- _ABOUT THIS TASK_
Only lines with the string "from" are wanted. Pull them out of the data.

- _ENTRIES SUPPLIED_
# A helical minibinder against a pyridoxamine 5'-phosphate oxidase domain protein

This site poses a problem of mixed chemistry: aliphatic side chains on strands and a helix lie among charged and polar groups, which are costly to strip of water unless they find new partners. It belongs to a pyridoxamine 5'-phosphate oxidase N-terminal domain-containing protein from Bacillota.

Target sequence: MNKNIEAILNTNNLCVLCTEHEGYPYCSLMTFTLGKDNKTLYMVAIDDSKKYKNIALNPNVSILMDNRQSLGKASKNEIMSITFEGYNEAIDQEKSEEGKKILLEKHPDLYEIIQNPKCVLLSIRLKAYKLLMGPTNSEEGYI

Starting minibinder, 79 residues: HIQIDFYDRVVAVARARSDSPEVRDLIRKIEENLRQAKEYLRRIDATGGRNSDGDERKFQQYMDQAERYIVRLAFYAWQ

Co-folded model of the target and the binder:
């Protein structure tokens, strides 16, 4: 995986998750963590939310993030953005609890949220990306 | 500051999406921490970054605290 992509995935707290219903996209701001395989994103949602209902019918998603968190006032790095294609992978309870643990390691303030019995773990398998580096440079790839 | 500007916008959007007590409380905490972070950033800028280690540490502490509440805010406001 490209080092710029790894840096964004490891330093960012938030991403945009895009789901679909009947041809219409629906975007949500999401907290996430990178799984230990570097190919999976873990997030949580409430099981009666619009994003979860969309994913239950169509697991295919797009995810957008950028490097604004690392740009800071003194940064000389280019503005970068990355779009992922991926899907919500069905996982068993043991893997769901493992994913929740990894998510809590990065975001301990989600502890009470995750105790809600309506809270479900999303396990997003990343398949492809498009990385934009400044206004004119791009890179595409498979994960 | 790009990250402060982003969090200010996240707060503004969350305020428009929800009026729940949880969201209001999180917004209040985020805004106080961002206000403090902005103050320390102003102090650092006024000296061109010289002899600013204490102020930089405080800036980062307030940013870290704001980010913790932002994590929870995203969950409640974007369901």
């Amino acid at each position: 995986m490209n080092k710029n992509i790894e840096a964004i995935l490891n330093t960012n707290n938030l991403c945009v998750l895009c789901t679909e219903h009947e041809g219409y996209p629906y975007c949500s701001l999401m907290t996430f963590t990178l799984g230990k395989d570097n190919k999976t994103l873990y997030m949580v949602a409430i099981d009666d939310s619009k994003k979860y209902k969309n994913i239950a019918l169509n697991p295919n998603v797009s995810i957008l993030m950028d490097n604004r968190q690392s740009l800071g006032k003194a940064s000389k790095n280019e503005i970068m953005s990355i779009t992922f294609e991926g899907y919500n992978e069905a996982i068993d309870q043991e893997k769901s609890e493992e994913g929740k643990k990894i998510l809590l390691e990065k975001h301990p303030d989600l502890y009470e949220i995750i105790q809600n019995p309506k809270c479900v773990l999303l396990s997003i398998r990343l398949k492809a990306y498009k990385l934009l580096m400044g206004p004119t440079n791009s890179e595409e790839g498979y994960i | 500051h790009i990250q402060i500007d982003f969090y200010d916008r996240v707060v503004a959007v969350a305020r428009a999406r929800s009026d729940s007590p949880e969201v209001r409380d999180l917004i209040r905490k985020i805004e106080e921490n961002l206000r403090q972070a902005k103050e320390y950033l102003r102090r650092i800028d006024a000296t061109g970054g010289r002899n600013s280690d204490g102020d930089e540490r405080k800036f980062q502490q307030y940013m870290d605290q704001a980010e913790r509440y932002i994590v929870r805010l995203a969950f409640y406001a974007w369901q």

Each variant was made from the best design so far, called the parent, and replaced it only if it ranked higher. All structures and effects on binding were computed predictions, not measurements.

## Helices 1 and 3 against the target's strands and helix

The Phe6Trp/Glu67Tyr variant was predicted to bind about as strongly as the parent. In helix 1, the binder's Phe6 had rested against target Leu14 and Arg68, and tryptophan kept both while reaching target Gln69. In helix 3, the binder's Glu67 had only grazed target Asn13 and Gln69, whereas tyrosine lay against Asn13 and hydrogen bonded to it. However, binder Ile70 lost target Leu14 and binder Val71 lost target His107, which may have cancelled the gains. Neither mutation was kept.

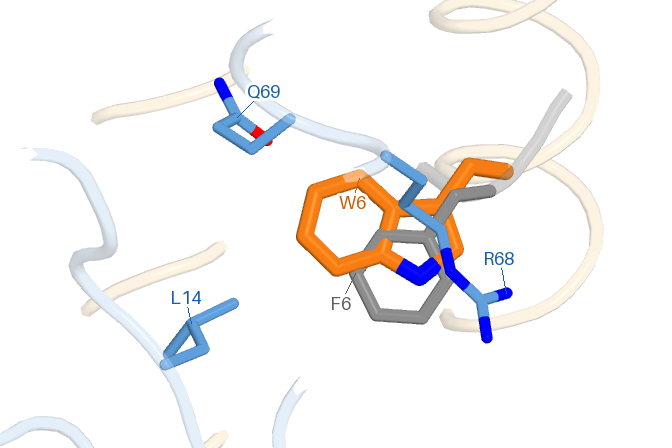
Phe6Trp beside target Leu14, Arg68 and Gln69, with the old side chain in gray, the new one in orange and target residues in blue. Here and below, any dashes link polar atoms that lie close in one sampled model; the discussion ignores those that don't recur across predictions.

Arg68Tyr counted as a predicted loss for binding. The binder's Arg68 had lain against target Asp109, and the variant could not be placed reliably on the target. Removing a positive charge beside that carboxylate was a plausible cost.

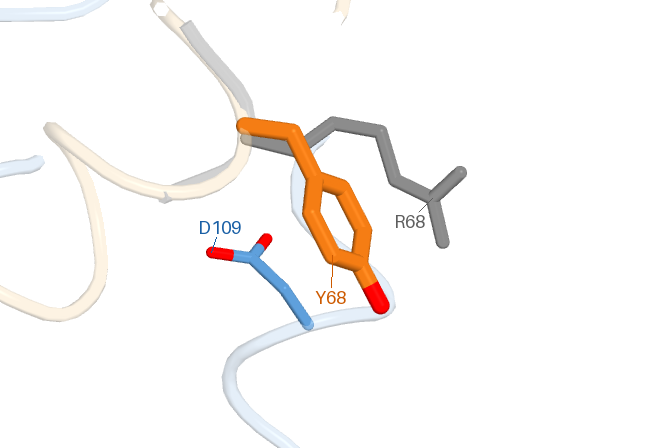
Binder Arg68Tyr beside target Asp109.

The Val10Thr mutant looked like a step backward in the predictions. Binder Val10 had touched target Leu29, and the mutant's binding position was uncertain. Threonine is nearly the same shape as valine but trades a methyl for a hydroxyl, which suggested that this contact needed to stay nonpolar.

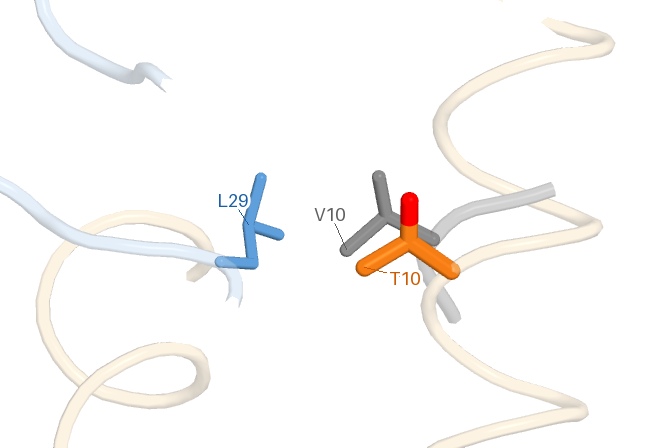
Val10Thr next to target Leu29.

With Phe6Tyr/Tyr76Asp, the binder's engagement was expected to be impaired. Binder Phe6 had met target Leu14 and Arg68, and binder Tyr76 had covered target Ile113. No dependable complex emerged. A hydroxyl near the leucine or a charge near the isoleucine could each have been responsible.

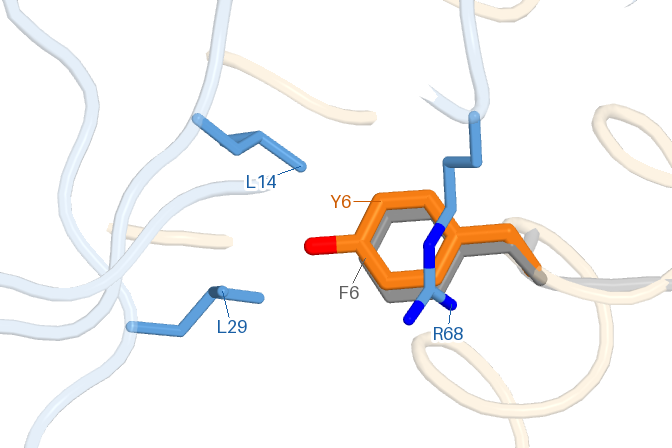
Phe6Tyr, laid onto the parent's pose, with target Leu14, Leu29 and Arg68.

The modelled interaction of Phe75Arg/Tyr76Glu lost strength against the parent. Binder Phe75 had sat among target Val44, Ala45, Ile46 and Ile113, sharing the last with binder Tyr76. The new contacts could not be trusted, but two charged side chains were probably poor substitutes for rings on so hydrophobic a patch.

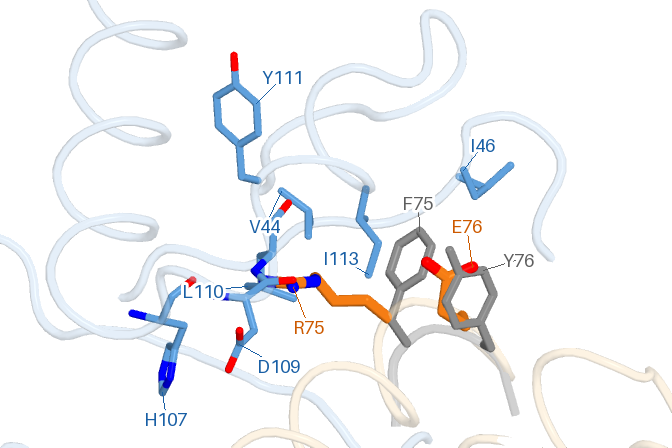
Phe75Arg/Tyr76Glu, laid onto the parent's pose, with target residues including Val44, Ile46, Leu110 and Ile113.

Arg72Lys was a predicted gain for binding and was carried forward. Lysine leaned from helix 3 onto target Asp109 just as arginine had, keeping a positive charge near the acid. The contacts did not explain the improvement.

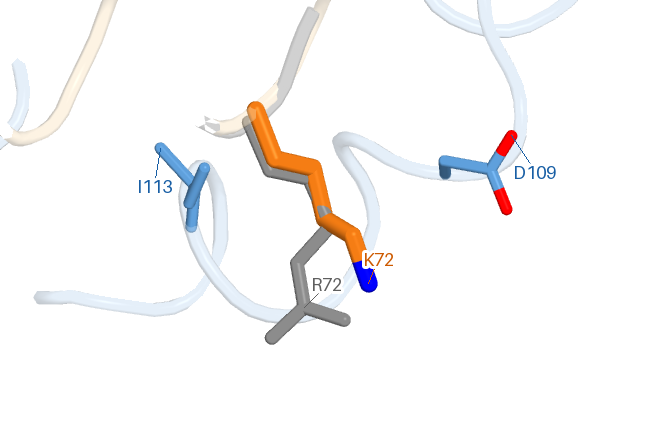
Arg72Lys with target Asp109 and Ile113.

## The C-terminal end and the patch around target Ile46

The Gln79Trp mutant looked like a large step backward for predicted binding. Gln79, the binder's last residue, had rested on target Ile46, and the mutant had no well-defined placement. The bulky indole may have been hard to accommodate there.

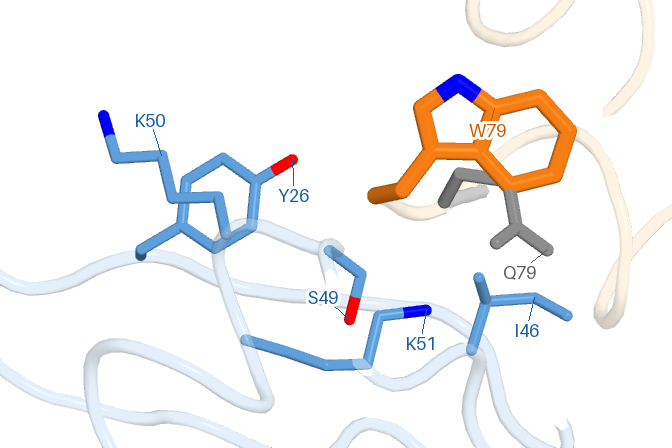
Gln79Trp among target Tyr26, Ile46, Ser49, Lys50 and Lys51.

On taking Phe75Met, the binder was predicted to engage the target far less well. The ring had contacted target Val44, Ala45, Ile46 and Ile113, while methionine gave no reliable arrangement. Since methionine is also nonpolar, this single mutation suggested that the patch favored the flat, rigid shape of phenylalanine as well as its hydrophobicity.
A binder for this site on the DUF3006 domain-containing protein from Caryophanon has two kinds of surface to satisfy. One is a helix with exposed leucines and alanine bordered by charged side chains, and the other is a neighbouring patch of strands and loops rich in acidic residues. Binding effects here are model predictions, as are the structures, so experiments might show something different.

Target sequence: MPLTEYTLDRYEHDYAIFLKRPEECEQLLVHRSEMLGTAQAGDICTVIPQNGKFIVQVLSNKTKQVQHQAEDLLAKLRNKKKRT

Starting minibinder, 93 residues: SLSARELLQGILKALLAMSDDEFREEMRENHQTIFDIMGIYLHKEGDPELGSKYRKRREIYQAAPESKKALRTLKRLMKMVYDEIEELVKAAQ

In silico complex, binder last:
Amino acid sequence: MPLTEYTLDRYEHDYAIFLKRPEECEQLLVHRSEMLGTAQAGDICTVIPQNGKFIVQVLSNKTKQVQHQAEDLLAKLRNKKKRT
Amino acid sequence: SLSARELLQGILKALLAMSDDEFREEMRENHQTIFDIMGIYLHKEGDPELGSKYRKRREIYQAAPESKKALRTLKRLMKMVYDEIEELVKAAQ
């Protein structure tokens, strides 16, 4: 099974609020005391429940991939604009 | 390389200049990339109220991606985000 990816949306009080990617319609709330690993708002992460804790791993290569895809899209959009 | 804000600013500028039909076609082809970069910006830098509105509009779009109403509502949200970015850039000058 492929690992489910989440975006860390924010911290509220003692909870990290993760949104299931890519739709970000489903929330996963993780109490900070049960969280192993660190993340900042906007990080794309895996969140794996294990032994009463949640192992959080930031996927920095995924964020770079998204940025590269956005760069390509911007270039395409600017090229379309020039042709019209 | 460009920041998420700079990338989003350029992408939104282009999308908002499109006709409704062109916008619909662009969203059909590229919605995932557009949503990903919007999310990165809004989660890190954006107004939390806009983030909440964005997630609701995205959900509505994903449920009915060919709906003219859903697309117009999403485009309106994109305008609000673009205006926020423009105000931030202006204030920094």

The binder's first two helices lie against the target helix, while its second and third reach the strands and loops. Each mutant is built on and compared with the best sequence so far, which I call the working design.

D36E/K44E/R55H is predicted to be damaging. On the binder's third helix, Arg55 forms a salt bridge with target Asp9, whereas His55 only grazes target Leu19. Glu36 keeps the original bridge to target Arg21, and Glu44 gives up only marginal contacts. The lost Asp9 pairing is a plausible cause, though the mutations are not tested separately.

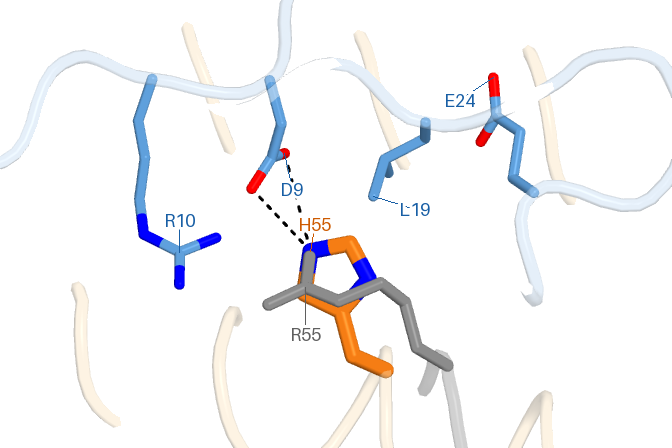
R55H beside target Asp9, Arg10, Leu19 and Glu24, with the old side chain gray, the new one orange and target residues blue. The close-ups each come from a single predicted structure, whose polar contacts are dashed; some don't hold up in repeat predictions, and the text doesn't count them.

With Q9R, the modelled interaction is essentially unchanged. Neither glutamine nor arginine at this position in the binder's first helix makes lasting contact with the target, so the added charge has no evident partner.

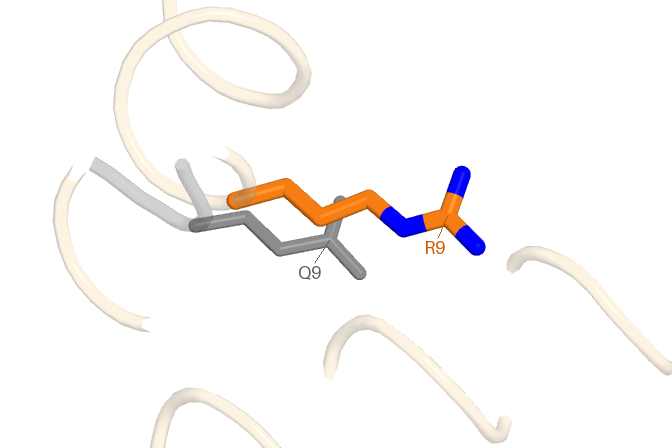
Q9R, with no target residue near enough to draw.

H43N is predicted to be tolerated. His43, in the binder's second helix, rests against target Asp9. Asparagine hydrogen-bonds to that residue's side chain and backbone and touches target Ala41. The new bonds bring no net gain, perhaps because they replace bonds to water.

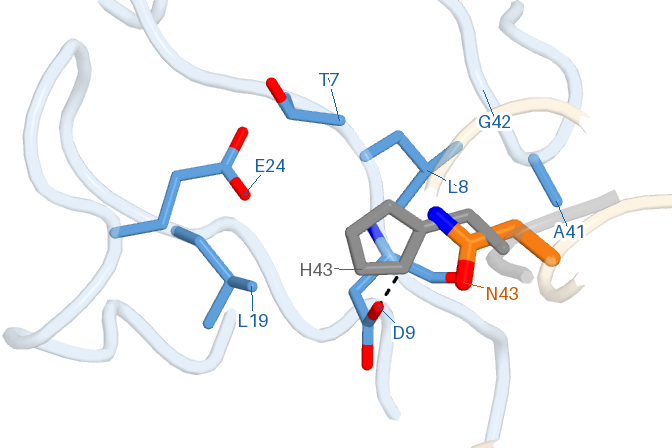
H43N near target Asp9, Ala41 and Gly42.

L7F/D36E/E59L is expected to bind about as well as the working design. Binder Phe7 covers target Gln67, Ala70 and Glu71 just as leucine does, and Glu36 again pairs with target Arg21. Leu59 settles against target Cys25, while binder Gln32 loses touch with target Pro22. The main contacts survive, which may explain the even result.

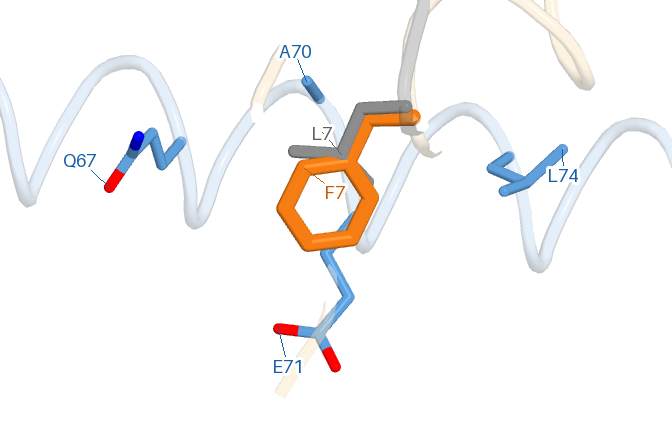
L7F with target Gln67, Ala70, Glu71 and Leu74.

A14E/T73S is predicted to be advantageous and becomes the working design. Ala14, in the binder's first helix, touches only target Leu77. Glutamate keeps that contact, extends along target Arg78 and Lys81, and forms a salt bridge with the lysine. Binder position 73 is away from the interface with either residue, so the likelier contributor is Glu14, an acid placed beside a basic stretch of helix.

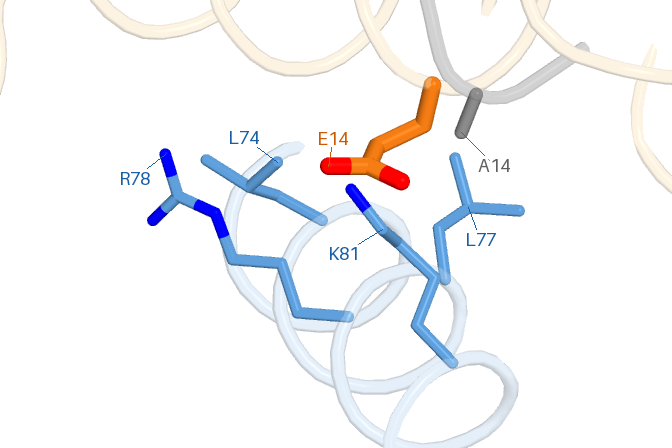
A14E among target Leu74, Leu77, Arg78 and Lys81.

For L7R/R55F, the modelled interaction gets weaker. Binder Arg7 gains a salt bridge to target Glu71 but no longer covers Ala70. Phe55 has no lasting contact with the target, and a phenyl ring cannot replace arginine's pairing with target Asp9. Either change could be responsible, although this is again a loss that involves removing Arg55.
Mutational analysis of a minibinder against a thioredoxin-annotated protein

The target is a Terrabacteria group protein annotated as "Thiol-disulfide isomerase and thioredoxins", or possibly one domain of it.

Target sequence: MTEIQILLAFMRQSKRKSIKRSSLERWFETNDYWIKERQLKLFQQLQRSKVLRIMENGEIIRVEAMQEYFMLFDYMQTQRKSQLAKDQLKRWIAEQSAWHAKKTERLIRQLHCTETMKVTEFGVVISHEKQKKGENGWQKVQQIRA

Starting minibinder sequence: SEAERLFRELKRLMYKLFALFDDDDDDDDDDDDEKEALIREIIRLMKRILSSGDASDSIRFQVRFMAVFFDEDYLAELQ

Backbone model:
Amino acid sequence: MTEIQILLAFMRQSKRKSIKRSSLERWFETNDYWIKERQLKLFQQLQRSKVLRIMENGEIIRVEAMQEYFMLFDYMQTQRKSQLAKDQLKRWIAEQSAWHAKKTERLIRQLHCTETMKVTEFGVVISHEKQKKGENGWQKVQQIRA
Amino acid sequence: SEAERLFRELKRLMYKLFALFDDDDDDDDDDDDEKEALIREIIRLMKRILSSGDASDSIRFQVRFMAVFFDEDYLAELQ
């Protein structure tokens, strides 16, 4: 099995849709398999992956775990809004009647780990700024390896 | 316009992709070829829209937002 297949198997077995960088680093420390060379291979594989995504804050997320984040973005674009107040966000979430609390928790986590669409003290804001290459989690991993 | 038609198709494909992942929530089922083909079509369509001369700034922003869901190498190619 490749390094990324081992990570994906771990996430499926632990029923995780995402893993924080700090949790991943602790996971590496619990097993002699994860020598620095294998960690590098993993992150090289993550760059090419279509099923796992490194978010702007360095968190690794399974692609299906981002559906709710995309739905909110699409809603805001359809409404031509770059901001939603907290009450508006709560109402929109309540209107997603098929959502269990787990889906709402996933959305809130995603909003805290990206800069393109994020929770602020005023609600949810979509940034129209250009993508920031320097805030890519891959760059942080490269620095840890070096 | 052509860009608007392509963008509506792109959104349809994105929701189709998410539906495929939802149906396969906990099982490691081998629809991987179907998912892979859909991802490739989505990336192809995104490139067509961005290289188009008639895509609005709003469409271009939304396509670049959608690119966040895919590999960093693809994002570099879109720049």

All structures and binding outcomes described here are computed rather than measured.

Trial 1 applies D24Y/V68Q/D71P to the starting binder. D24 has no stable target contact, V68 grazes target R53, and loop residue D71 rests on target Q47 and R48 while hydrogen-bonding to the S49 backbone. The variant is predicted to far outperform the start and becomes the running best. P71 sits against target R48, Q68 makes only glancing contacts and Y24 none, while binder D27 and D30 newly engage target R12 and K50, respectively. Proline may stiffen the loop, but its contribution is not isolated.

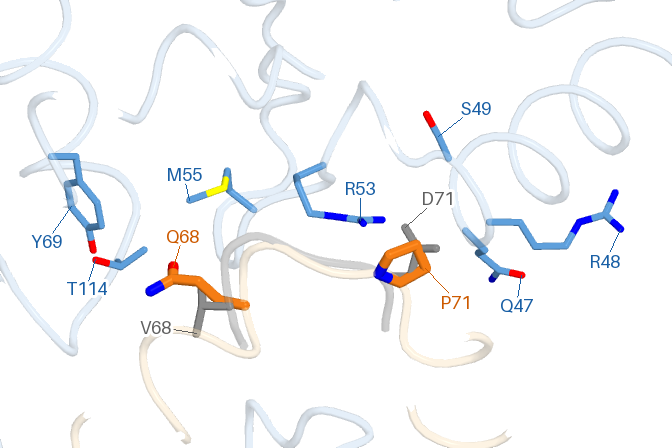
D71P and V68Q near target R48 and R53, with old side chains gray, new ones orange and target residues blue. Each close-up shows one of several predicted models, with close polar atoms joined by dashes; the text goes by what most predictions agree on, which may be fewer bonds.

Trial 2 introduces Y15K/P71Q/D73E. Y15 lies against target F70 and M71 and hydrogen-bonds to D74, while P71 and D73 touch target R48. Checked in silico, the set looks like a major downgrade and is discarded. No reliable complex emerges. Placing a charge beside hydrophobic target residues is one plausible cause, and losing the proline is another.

- _ANSWER BOX_
This site poses a problem of mixed chemistry: aliphatic side chains on strands and a helix lie among charged and polar groups, which are costly to strip of water unless they find new partners. It belongs to a pyridoxamine 5'-phosphate oxidase N-terminal domain-containing protein from Bacillota.
Each variant was made from the best design so far, called the parent, and replaced it only if it ranked higher. All structures and effects on binding were computed predictions, not measurements.
Arg72Lys was a predicted gain for binding and was carried forward. Lysine leaned from helix 3 onto target Asp109 just as arginine had, keeping a positive charge near the acid. The contacts did not explain the improvement.
A binder for this site on the DUF3006 domain-containing protein from Caryophanon has two kinds of surface to satisfy. One is a helix with exposed leucines and alanine bordered by charged side chains, and the other is a neighbouring patch of strands and loops rich in acidic residues. Binding effects here are model predictions, as are the structures, so experiments might show something different.
R55H beside target Asp9, Arg10, Leu19 and Glu24, with the old side chain gray, the new one orange and target residues blue. The close-ups each come from a single predicted structure, whose polar contacts are dashed; some don't hold up in repeat predictions, and the text doesn't count them.
A14E/T73S is predicted to be advantageous and becomes the working design. Ala14, in the binder's first helix, touches only target Leu77. Glutamate keeps that contact, extends along target Arg78 and Lys81, and forms a salt bridge with the lysine. Binder position 73 is away from the interface with either residue, so the likelier contributor is Glu14, an acid placed beside a basic stretch of helix.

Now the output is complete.